The purpose of this article is to present the Nested Public Key Infrastructure (NPKI) model, an alternative to the existing Public Key Infrastructure (PKI). NPKI improves on PKI by providing a more efficient method for verifying certificates for public key distribution.

A PKI is a certificate network designed to enable verifiers to find the right public key for a user by following a path of certificates. Certificates are digitally signed bindings between a public key and attributes such as a name, e-mail address, URL or authorization of the owner. They are issued by trusted Certification Authorities (CAs). A verifier uses a certificate by verifying the digital signature of the CA over the certificate and then locating the public key for the user. In PKI, since there are several CAs and a verifier does not know the public key for each, a verifier, in order to get a public key, needs to take and verify a certificate path in order to locate the public key it is seeking. In doing so, it must verify each certificate along the way to find the public key of the next CA, and the CA’s public key is then used to verify the next certificate. The verifier must trust all CAs in the chain.

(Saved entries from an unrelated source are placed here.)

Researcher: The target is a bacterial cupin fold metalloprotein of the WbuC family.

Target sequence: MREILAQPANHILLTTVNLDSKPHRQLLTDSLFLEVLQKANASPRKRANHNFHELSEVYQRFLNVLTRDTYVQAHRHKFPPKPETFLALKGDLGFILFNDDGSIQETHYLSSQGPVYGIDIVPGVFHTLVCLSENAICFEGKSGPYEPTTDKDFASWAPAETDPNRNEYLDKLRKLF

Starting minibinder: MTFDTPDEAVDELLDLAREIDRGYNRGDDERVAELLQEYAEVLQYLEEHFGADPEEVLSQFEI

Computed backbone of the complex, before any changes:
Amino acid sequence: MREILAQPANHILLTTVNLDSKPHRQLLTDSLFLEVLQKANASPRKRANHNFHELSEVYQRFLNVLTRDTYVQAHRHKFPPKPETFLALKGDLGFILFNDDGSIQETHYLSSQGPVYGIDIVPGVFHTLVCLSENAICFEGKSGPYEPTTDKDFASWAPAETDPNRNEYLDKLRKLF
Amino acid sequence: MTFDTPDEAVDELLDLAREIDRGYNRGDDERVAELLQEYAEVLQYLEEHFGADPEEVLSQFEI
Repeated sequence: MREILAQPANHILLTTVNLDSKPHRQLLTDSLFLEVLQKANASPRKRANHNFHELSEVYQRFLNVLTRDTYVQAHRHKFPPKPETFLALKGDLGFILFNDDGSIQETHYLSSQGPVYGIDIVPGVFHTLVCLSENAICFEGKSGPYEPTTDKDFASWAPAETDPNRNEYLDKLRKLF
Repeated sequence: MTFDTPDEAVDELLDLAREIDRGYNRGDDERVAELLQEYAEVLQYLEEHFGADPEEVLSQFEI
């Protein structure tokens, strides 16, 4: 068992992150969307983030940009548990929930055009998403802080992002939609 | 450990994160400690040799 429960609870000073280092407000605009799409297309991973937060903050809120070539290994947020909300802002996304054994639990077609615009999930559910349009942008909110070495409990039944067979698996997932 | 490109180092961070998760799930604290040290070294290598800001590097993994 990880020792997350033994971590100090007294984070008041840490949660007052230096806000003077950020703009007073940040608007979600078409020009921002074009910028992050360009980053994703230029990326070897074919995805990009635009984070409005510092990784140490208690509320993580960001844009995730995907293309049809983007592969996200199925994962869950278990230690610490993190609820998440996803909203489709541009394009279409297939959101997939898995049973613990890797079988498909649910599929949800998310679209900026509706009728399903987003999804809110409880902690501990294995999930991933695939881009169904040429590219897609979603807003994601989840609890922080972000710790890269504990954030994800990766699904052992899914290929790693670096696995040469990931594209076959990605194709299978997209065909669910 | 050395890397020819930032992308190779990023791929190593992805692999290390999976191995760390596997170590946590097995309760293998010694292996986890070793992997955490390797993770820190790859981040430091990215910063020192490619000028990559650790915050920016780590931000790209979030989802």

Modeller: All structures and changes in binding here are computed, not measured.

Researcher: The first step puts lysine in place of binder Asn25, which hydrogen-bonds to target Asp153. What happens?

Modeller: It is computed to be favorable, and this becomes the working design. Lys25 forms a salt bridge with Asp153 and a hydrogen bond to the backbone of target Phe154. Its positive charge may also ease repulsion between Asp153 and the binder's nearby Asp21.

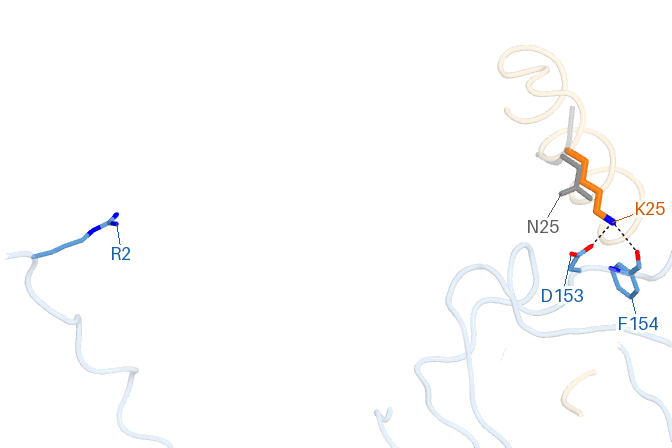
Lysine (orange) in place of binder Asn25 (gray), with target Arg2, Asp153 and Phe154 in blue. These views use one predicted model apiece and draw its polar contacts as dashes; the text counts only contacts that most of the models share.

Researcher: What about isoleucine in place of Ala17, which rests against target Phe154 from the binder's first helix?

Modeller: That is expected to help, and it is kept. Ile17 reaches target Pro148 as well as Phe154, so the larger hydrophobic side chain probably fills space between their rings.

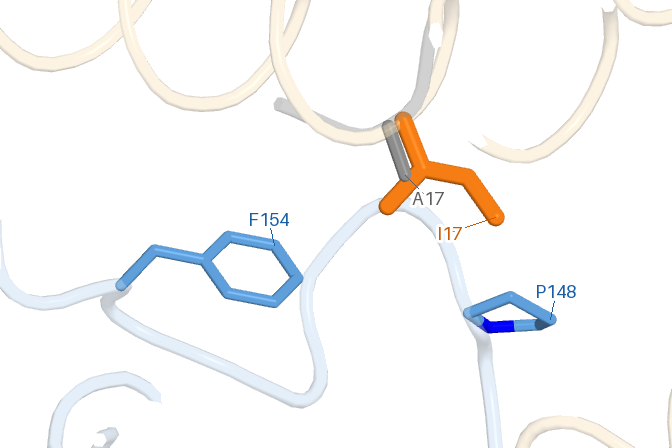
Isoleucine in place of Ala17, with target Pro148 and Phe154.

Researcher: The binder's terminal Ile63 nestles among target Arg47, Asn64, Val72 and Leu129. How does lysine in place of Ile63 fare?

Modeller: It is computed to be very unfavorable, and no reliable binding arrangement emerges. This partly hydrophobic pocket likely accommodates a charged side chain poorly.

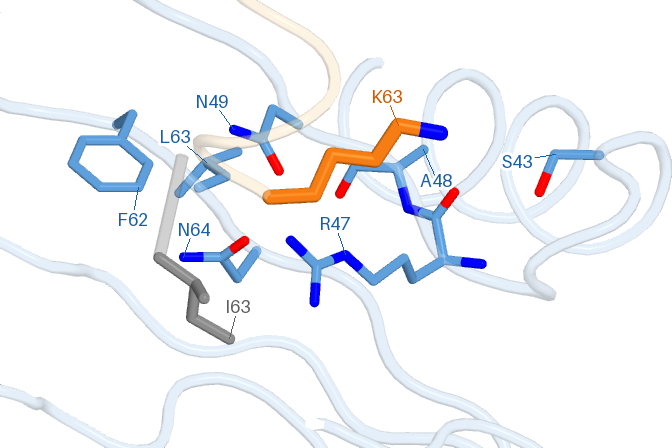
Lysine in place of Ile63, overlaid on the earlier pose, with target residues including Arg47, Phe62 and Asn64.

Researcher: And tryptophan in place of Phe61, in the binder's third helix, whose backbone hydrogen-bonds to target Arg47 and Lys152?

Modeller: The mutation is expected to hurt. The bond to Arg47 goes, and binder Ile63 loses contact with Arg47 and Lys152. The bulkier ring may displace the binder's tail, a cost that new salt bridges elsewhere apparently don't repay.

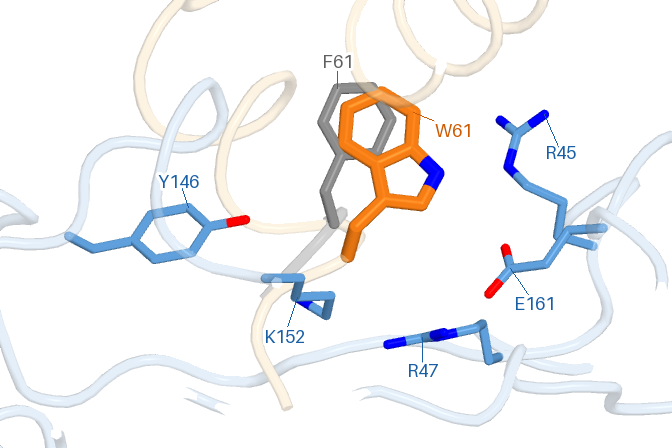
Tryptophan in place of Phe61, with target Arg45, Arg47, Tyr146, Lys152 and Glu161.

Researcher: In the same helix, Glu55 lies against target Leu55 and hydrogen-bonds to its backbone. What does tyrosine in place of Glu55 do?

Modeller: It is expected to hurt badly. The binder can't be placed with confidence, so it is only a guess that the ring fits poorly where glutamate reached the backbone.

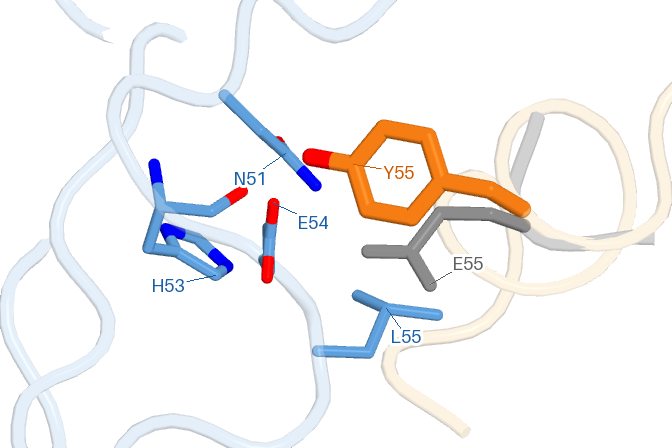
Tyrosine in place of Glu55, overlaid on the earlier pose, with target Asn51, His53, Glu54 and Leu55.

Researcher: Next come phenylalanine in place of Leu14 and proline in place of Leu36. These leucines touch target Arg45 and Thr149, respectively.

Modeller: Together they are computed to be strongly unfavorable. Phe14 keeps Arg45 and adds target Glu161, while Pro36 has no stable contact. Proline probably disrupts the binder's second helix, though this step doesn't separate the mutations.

In order to avoid having to verify each certificate along a path just to locate a single public key, the authors proposed a new PKI, nested-certificate-based PKI (NPKI). NPKI utilizes nested certifications which are basically certificates for other certificates and can be used to determine certificate paths. In NPKI, both classical and nested certificates can be used together. Certification Authorities (CA’s) distribute nested certificates instead of the certificates given their children in the PKI allowing PKI to transition into NPKI. In this way, classical certificate paths are made into nested certificate paths without wrecking trust relationships or topology already in place. In practice, NPKI provides nested certificate paths in which the first certificate is verified cryptographically and the others by fast hashing thus increasing verification speed.

In order to improve verification time, many nested certificates must be issued resulting in a trade off between improvement in verifying and the overhead in nested certificate issuing. This trade off was studied by the authors with a generic balanced tree PKI model. It was seen that, although not distributed uniformly, for a 4-level, 20-ary tree shaped PKI, the average verification was sped up to between 2.41 and 2.50 times faster while the number of certificates increased by 3.85 times. The authors also noted that since nested certificates are not for users but for other certificates, the rules for revoking them are different. They propose that two or possibly even one revoking tool is enough for nested certification paths. As such, NPKI is better than PKI in certificate revocation.
Also, nested certificate paths are quick enough to be verifiable by wireless users.